Pseudorhaphitoma mamillata

Scientific classification
- Kingdom: Animalia
- Phylum: Mollusca
- Class: Gastropoda
- Subclass: Caenogastropoda
- Order: Neogastropoda
- Superfamily: Conoidea
- Family: Mangeliidae
- Genus: Pseudorhaphitoma
- Species: P. mamillata
- Binomial name: Pseudorhaphitoma mamillata (E. A. Smith, 1888)
- Synonyms: Pleurotoma (Mangilia) mamillata E. A. Smith, 1888 (original combination);

= Pseudorhaphitoma mamillata =

- Authority: (E. A. Smith, 1888)
- Synonyms: Pleurotoma (Mangilia) mamillata E. A. Smith, 1888 (original combination)

Species of gastropod

Pseudorhaphitoma mamillata is a small sea snail, a marine gastropod mollusk which belongs to family Mangeliidae.

==Description==
The length of the shell reaches to 5.3 mm, with a diameter of 2 mm.
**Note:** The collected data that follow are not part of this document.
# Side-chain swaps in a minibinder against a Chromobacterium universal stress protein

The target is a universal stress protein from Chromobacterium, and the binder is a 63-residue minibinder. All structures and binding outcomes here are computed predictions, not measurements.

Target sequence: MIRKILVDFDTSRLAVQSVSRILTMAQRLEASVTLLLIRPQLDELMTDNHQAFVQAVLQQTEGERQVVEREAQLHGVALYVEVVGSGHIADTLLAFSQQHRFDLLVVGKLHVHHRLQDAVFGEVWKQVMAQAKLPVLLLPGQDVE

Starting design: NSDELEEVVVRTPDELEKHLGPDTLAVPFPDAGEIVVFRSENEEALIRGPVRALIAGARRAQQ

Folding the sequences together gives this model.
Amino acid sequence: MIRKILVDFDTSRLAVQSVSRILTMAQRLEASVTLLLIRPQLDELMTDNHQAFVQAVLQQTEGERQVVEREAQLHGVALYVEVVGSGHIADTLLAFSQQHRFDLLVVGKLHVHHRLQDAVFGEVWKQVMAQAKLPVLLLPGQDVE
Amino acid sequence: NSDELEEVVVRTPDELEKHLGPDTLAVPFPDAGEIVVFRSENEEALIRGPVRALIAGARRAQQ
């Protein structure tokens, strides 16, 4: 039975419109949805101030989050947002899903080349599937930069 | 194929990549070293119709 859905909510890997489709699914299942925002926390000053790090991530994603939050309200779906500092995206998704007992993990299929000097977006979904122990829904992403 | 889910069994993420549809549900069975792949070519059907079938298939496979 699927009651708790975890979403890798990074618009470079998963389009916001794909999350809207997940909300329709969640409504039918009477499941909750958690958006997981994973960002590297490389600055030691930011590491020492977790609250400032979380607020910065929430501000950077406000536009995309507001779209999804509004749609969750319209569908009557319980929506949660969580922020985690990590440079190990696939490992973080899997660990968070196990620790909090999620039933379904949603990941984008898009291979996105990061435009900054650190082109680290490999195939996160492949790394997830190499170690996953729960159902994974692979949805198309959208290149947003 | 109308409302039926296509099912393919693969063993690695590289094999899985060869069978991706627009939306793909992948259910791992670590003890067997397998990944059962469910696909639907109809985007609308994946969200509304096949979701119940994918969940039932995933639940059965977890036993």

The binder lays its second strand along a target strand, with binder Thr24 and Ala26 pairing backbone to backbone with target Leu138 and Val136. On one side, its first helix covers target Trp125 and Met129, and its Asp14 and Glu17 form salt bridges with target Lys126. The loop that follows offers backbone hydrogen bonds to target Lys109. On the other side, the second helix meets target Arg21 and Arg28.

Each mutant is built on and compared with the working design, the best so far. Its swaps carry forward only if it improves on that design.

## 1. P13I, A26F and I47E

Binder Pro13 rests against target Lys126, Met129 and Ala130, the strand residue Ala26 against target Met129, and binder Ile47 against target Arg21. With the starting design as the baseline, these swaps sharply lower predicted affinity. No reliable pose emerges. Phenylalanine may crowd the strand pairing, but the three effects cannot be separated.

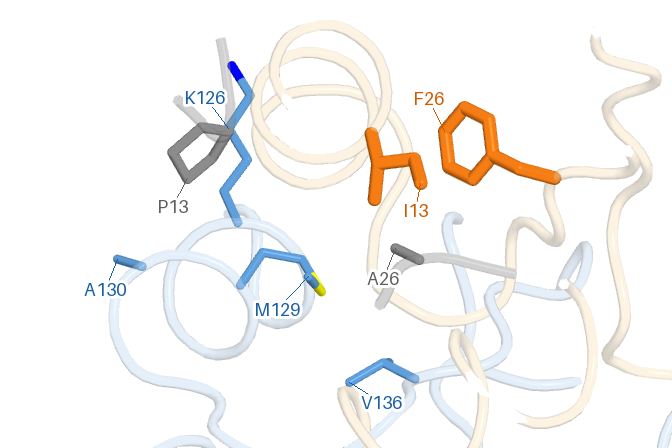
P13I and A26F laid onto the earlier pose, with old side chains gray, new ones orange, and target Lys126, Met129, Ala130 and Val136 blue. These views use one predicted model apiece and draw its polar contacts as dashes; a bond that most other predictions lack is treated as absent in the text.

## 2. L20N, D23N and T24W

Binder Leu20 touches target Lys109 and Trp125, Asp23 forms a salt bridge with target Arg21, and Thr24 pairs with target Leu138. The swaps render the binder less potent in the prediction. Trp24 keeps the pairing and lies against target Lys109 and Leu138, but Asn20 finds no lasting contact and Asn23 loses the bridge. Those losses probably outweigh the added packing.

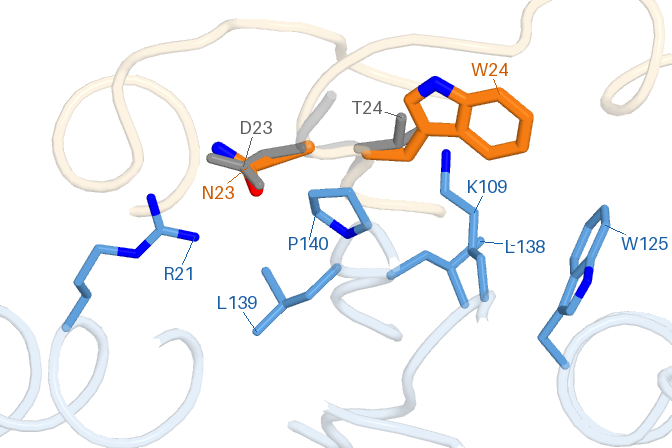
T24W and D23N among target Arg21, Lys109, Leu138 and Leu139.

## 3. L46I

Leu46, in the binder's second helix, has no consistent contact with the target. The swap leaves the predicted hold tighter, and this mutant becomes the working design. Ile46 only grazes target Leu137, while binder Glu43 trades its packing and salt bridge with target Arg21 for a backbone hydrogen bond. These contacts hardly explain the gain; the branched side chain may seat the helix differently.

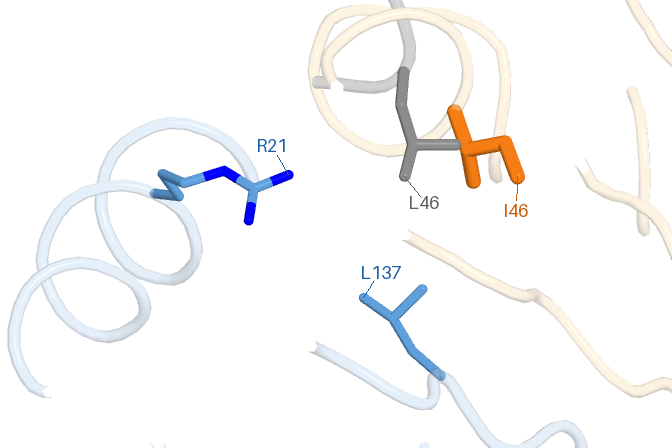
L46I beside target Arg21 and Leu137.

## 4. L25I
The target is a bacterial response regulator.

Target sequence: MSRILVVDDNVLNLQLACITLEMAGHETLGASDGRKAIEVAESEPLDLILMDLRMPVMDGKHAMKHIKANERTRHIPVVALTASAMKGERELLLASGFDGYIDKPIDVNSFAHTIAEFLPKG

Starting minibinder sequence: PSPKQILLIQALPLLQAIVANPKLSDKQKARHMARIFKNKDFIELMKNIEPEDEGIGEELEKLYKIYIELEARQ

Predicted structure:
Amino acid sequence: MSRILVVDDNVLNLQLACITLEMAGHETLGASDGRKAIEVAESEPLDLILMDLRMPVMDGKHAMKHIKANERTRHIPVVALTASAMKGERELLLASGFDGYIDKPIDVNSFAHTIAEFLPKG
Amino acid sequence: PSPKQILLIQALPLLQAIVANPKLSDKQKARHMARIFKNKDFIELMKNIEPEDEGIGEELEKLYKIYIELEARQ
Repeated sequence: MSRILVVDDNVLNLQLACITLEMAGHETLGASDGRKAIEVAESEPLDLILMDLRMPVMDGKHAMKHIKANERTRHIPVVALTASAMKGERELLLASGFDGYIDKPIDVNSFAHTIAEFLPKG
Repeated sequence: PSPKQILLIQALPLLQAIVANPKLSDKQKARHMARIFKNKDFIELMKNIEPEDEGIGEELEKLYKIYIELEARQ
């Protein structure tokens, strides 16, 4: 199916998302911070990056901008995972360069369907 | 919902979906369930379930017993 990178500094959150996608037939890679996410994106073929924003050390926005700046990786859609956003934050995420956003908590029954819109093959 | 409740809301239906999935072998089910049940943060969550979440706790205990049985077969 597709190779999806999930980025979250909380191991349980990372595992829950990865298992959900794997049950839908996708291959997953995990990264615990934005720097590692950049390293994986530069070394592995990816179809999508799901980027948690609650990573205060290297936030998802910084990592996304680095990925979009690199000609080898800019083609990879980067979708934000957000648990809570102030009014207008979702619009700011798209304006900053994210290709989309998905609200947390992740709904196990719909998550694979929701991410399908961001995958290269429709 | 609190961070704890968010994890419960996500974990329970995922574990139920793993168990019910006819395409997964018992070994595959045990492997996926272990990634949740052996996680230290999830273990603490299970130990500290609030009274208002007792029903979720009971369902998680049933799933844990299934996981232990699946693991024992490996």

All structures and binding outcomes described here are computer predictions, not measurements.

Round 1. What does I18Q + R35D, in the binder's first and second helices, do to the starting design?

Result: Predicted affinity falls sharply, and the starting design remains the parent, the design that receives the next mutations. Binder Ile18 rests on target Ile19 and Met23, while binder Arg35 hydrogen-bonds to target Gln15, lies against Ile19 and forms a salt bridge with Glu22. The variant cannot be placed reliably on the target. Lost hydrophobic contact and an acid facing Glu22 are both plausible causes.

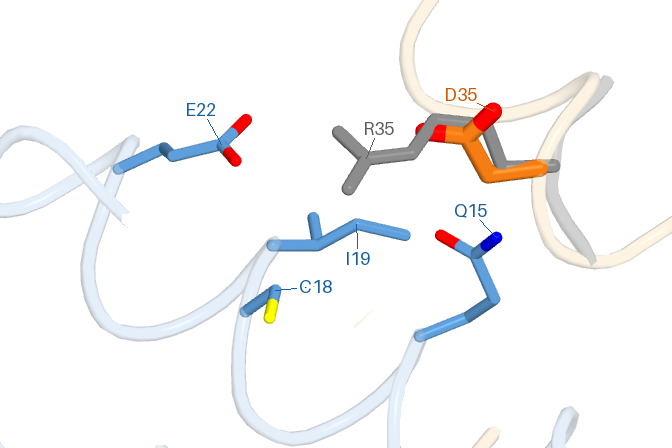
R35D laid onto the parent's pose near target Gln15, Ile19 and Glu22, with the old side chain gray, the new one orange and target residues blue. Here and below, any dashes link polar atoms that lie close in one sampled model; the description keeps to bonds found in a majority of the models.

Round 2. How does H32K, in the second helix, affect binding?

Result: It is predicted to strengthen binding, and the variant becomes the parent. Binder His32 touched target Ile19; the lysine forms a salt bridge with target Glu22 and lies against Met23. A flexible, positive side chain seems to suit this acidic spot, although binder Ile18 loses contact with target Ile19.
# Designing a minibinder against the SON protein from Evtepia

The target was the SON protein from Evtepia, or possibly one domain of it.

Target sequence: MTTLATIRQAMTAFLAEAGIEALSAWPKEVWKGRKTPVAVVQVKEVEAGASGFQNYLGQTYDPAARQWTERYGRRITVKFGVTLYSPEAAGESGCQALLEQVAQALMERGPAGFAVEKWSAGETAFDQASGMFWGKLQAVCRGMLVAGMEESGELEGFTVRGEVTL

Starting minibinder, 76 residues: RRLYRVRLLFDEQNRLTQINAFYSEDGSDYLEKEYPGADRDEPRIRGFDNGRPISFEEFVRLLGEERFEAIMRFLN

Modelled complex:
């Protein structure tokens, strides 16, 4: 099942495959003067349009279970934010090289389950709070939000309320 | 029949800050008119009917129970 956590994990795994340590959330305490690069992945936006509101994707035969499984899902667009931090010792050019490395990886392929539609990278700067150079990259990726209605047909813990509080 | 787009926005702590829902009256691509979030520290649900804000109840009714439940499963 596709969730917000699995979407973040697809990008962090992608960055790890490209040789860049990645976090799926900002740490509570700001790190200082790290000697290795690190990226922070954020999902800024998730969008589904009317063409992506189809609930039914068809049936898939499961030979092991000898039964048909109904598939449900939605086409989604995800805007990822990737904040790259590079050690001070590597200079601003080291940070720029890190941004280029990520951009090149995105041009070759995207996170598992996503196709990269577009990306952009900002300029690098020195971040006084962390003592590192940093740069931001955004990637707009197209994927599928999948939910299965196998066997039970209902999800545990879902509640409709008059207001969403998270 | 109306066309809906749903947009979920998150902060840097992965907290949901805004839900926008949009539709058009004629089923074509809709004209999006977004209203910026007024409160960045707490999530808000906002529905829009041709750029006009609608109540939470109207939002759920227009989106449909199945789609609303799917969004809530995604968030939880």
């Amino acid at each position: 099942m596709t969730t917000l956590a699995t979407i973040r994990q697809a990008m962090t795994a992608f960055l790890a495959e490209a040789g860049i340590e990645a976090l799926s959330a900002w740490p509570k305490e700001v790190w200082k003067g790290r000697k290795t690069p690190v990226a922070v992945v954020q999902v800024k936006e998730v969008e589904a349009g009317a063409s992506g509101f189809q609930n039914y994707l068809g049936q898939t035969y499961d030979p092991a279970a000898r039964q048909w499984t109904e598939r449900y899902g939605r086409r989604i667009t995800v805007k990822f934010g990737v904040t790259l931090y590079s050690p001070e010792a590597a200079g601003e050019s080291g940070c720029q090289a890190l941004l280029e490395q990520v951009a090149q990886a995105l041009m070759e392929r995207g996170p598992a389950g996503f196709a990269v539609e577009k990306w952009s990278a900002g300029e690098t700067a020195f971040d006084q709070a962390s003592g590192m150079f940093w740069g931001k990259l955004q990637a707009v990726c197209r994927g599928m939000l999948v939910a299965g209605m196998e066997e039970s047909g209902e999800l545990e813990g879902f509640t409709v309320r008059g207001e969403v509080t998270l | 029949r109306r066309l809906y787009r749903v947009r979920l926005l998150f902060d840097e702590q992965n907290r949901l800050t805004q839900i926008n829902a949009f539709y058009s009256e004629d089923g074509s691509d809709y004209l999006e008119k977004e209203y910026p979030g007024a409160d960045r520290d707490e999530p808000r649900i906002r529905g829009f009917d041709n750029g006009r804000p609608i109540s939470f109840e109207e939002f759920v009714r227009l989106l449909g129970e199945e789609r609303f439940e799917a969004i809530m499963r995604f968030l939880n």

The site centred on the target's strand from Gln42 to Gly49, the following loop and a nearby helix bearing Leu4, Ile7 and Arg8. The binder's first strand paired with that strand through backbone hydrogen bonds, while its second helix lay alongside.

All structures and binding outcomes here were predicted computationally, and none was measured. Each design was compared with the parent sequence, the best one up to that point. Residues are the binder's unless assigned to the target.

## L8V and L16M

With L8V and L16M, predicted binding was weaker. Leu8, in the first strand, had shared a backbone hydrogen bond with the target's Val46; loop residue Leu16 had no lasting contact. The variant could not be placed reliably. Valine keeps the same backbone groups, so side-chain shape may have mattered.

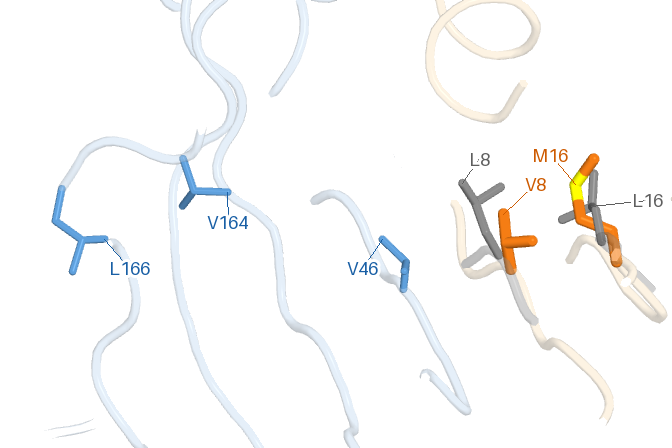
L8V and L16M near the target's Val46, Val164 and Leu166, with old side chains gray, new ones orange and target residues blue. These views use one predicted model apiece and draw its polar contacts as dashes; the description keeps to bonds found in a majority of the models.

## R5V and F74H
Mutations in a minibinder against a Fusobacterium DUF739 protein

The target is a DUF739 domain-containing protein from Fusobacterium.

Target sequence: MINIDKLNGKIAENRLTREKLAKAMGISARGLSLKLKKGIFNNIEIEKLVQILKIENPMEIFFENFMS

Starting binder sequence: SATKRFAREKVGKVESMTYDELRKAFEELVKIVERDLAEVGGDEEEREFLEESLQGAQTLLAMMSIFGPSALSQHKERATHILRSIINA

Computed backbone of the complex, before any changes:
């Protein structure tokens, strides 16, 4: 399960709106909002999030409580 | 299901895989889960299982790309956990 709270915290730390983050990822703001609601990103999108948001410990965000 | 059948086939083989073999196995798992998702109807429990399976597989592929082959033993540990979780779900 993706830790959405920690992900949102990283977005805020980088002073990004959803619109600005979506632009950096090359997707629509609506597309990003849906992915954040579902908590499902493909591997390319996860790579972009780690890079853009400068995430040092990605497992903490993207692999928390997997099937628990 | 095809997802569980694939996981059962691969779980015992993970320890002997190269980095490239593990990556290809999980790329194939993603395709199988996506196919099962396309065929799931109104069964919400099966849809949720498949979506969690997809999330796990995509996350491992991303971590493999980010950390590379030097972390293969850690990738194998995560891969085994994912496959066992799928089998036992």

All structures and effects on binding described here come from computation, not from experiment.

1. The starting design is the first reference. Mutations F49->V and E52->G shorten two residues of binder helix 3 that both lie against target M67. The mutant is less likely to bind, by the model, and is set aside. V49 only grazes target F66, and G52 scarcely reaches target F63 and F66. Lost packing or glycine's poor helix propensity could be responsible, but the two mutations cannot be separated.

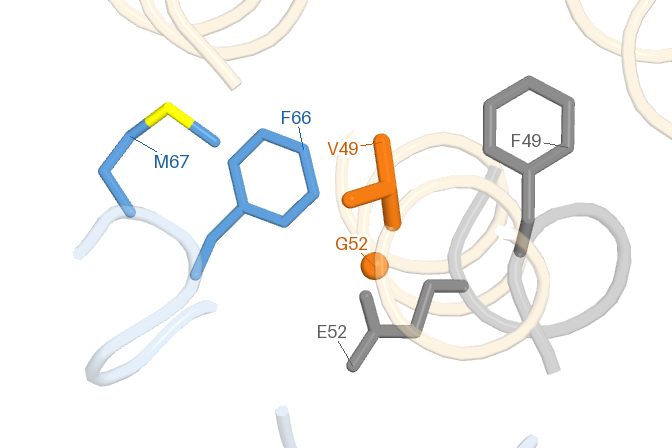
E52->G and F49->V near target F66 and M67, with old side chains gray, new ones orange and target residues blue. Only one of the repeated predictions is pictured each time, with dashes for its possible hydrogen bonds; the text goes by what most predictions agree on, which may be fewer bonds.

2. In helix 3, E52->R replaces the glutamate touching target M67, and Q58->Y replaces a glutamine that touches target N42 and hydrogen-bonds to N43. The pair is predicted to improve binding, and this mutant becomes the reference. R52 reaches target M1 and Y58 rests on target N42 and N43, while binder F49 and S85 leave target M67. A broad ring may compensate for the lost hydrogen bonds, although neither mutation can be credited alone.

The pinkish shell is characterized by a subovate shape, containing 5 whorls. This shell is very remarkable on account of the large size of its two, convex, papillose protoconch whorls. The others are convex and show 7–8, almost straight and strong ribs extending to the base of the body whorl. These are crossed overall by slight spiral striations, (eight in the body whorl). The aperture is oblong and measures almost one-half of the total length of the shell. The outer lip is strongly incrassate and slightly sinuate. The columella has a slight callus. The siphonal canal is short and narrow.

==Distribution==
It is commonly found in localities of the tropical Indo-West Pacific.